On ne peut pas faire uniquement du fractionné à raison de 3 / 4 / 5 fois par semaines. Enfin, on peut essayer. Mais on a de très grandes chances de se blesser ou dans le meilleur des cas, ne pas progresser. Car si on ne laisse pas le temps au corps de récupérer entre deux séances intenses, on altère la surcompensation qui permet de progresser. Je l’ai déjà expliqué (voir l’article ci-dessous). Grosso modo, quand on s’entraine on régresse temporairement. C’est au final les adaptations qui se passent pendant la récupération qui font progresser !

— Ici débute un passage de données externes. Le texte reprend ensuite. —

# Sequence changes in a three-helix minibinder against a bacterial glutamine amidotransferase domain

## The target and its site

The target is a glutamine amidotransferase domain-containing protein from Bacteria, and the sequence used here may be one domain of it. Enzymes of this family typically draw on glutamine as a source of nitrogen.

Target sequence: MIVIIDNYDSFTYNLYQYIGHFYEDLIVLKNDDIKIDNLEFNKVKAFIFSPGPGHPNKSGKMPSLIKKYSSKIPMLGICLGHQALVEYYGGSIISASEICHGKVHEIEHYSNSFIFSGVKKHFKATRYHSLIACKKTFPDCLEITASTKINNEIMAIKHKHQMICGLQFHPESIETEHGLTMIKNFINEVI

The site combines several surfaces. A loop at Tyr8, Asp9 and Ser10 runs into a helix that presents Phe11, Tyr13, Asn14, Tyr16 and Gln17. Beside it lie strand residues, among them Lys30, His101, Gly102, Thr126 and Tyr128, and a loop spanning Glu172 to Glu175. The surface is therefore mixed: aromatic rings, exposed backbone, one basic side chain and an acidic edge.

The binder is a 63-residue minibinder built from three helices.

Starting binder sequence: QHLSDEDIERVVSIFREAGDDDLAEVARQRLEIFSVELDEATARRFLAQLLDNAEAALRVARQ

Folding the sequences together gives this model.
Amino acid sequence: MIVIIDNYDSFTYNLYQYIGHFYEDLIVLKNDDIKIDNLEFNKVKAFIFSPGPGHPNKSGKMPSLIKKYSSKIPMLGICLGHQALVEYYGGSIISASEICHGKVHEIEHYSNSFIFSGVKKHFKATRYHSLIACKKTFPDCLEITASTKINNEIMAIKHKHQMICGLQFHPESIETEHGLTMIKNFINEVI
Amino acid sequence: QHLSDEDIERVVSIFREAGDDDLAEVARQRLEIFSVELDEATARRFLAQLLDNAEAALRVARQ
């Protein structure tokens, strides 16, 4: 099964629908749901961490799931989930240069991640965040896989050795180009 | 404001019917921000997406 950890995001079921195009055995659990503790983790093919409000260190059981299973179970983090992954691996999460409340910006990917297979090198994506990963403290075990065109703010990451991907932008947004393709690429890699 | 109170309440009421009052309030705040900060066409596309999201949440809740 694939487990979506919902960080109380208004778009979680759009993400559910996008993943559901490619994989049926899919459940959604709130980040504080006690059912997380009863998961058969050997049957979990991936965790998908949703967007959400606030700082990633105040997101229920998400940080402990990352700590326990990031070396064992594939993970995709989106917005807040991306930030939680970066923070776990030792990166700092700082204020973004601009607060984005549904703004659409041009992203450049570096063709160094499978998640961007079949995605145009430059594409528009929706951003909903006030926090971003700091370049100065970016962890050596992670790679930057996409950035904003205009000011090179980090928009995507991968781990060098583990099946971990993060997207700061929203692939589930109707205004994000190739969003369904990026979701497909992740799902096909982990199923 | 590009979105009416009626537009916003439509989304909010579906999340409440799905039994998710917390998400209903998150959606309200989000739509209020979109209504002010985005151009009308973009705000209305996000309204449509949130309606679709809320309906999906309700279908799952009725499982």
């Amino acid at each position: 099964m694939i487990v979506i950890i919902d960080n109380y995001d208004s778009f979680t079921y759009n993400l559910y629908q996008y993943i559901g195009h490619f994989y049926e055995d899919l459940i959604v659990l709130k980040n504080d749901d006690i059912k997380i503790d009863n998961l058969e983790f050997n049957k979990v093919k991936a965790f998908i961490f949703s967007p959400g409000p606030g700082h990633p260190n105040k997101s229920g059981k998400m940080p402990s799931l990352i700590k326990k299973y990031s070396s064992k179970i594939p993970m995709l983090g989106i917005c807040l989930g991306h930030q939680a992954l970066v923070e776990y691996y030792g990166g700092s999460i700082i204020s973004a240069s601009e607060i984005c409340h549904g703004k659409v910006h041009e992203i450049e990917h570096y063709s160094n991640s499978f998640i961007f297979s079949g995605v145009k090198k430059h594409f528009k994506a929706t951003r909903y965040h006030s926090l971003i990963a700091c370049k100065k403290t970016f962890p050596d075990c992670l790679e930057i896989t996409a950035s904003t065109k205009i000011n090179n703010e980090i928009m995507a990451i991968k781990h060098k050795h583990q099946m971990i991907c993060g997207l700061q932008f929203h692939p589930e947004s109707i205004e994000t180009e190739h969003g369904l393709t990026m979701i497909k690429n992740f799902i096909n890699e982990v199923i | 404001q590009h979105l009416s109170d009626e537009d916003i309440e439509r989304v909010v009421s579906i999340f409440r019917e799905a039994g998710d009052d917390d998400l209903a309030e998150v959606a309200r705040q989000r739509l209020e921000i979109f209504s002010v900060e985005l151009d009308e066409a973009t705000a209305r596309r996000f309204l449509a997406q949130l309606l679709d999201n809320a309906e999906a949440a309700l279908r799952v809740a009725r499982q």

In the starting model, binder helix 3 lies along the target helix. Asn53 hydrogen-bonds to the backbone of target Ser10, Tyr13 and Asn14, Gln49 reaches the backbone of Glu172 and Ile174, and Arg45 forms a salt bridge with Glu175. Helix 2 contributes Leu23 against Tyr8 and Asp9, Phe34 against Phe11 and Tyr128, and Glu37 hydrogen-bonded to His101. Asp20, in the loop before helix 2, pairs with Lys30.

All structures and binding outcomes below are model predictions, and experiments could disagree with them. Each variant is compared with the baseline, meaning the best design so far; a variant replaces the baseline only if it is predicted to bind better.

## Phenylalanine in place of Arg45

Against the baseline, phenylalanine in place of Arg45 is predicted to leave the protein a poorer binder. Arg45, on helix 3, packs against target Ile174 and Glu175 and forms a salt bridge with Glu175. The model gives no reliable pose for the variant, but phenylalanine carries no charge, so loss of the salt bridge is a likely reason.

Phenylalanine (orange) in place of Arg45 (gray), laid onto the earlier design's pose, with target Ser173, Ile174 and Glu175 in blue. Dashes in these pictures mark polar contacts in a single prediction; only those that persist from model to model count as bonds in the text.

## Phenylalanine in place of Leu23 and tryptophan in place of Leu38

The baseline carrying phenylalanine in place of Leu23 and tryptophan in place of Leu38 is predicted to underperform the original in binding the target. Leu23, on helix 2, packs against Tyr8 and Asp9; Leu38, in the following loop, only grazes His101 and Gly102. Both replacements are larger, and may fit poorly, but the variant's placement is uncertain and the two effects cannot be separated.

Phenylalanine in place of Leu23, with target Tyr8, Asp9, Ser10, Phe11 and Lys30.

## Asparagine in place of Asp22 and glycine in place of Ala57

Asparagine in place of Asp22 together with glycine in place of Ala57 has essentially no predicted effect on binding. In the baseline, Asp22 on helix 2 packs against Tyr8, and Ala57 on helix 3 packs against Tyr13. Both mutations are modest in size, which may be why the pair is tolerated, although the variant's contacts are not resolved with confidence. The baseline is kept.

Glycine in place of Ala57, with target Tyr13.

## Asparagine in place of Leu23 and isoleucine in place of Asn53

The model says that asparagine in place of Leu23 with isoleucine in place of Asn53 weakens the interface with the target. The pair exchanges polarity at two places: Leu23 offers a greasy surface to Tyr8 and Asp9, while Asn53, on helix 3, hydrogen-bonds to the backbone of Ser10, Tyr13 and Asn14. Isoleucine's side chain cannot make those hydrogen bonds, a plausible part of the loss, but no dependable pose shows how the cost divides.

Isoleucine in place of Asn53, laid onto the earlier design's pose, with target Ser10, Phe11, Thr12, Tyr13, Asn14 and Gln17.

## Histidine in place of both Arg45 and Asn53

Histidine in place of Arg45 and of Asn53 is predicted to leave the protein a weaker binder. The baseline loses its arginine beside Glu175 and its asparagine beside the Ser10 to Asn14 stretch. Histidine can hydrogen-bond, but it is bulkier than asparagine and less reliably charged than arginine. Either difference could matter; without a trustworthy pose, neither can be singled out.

>> À LIRE : Tous les détails du graphique ci-dessous expliqués ici

Surcompensation en course à pied

On progresse peu quand on va courir en endurance fondamentale

Courir en endurance fondamentale, ça ne fait pas beaucoup progresser mais c’est quand même une des clés de la progression. Pourquoi ? Parce que ça permet de courir plus. Et courir plus c’est générer plus d’adaptations. Donc même si ces adaptations sont légères, si on additionnes des heures d’adaptations très légères, elles comptent pour beaucoup à la fin. Jusqu’à un certain point tout de même. Faire trop d’EF n’apportera rien si elle vous fatigue ! Dans ce cas elle vous empêchera d’être à 100% sur vos entraînements intenses ! (voir l’article ci-dessous pour le détail à ce sujet)

>> À LIRE : Courir plus fait-il toujours progresser plus ?

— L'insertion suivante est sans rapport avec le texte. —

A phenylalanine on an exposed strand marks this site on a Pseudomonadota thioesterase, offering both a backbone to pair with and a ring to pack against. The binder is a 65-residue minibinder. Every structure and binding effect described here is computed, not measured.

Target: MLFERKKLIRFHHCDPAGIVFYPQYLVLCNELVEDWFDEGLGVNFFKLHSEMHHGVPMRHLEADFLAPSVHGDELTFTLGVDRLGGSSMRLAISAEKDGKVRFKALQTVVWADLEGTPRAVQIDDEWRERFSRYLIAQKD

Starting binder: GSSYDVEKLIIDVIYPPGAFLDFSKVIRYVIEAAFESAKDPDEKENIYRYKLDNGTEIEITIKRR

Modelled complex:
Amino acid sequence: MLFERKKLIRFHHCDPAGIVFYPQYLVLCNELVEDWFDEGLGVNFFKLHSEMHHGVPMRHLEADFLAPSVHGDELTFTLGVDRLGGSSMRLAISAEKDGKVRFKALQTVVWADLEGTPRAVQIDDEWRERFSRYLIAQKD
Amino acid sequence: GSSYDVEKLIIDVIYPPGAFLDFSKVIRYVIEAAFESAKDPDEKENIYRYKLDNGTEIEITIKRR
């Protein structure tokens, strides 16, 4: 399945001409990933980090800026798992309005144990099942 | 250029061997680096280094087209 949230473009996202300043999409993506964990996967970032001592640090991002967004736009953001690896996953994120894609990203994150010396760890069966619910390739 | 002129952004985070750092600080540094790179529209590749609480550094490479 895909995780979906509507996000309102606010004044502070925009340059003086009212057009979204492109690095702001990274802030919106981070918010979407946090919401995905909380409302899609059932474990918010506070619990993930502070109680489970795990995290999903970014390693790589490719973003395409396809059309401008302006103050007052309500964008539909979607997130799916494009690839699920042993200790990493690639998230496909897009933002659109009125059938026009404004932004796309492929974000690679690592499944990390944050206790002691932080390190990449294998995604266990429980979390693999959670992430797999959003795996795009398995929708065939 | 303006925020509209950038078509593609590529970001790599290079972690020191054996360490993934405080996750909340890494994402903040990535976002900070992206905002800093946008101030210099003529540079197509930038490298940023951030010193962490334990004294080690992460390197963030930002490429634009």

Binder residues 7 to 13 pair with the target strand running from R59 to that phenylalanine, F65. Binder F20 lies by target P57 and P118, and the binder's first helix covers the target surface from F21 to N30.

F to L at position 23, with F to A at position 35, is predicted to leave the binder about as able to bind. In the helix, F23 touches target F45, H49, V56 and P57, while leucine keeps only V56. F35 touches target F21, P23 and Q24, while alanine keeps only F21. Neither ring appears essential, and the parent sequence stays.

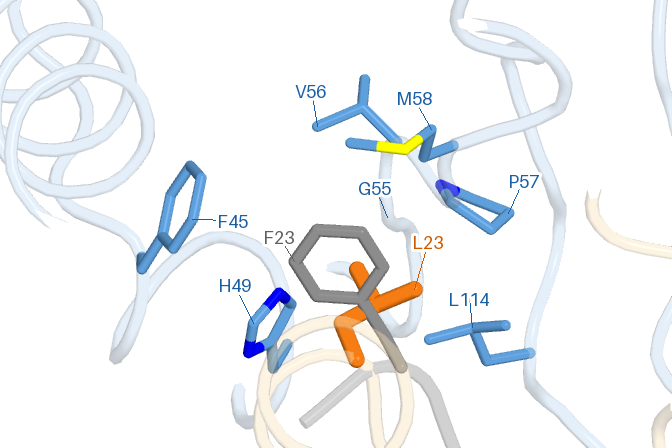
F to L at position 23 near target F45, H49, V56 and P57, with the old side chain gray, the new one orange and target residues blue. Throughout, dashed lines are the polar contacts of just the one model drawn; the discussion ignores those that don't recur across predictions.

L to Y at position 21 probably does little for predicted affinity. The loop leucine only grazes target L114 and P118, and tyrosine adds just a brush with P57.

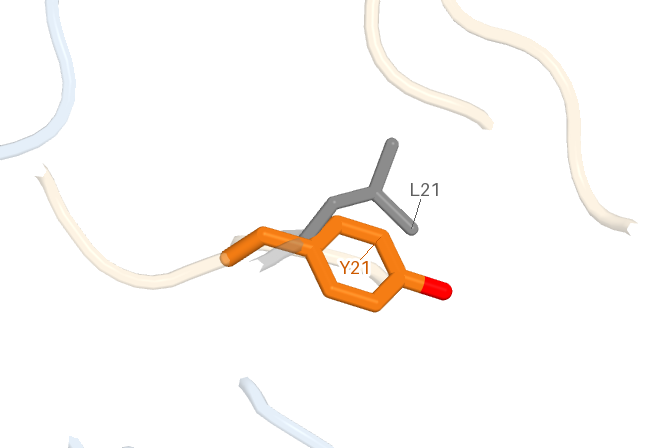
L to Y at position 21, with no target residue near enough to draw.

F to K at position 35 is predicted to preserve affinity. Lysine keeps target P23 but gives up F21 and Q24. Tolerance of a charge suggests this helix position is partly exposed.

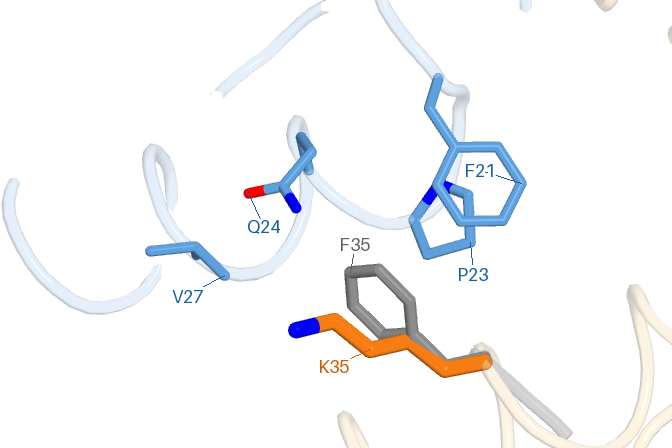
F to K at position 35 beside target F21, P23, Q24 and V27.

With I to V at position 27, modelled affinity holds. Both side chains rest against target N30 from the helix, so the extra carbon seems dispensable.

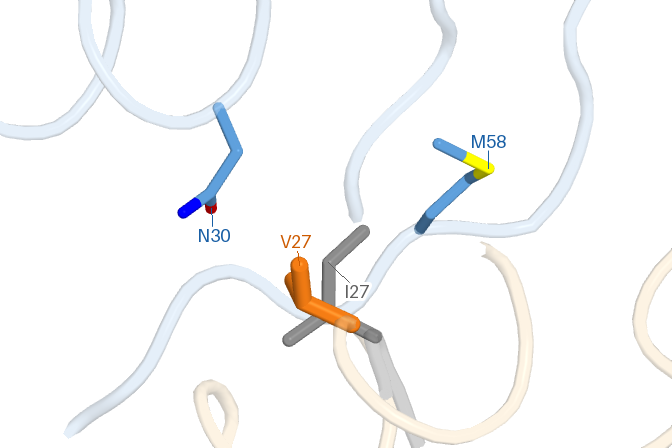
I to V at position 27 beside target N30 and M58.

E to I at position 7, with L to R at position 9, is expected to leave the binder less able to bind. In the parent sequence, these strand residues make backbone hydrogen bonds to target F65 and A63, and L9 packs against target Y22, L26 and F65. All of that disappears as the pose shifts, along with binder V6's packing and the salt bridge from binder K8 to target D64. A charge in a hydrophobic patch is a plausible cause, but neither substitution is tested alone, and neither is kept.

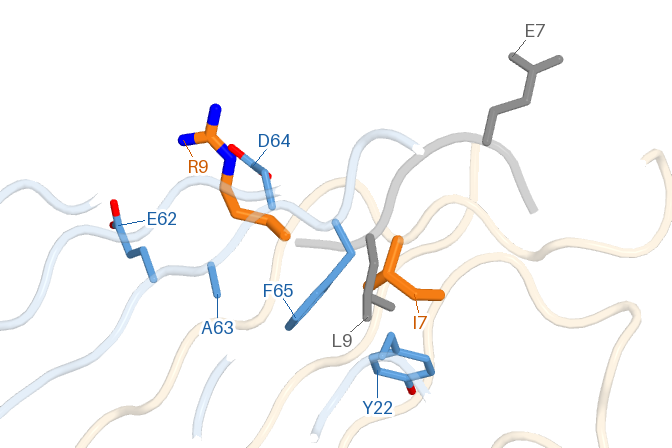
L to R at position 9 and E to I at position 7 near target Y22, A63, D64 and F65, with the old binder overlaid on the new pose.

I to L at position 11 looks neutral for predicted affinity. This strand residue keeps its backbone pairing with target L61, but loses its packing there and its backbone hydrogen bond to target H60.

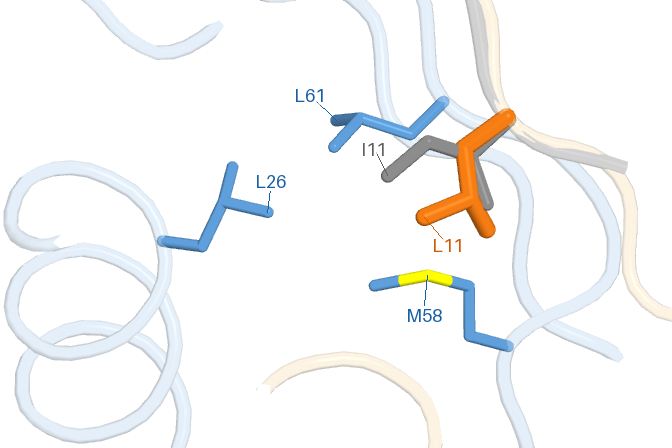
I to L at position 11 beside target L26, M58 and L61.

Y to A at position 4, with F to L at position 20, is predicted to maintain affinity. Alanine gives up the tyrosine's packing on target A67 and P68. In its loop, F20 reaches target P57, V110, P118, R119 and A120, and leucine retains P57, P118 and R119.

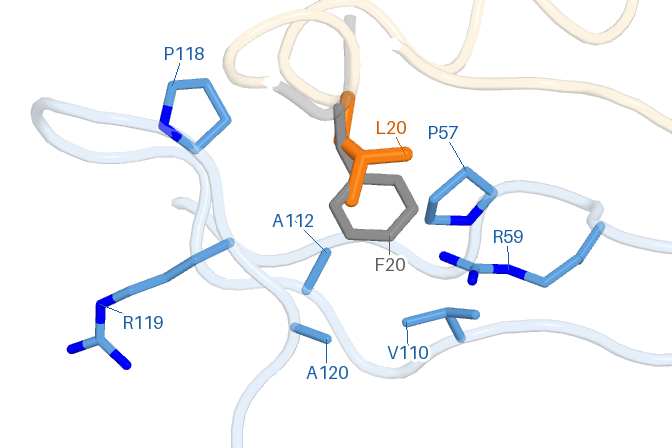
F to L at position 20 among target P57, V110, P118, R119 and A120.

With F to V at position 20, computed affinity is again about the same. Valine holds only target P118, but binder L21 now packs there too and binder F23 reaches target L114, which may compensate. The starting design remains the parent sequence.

Progresser, c’est trouver le juste milieu entre volume et intensité !

En résumé, pour progresser, le volume en endurance fondamentale est très important. Il est aussi important que l’intensité pour progresser quand il est bien utilisé. Car en bout de ligne les deux sont complémentaires !

Moins courir en endurance fondamentale et faire plus d’intensité ?

Et c’est là qu’une question se pose quand on parle de coureurs expérimentés et/ou peu sujets aux blessures. Est-ce que l’on pourrait réduire la part d’endurance fondamentale dans l’entrainement pour progresser plus ? Dans mon cas, on pourrait croire que c’est ce que je fais en regardant mes semaines d’entrainement. Mais en fait je déporte simplement une grosse partie du travail d’endurance cardio-respiratoire sur le vélo et la natation vu que je fais du triathlon.

Donc regarder mes semaines en pensant que je fais beaucoup moins d’endurance fondamentale qu’avant serait une erreur. Oui, sur certaines semaines, la part d’endurance fondamentale de mon entrainement de course à pied est réduite à 50% du total quand je conseille d’en avoir au minimum 70%. Mais le triathlon change totalement la donne !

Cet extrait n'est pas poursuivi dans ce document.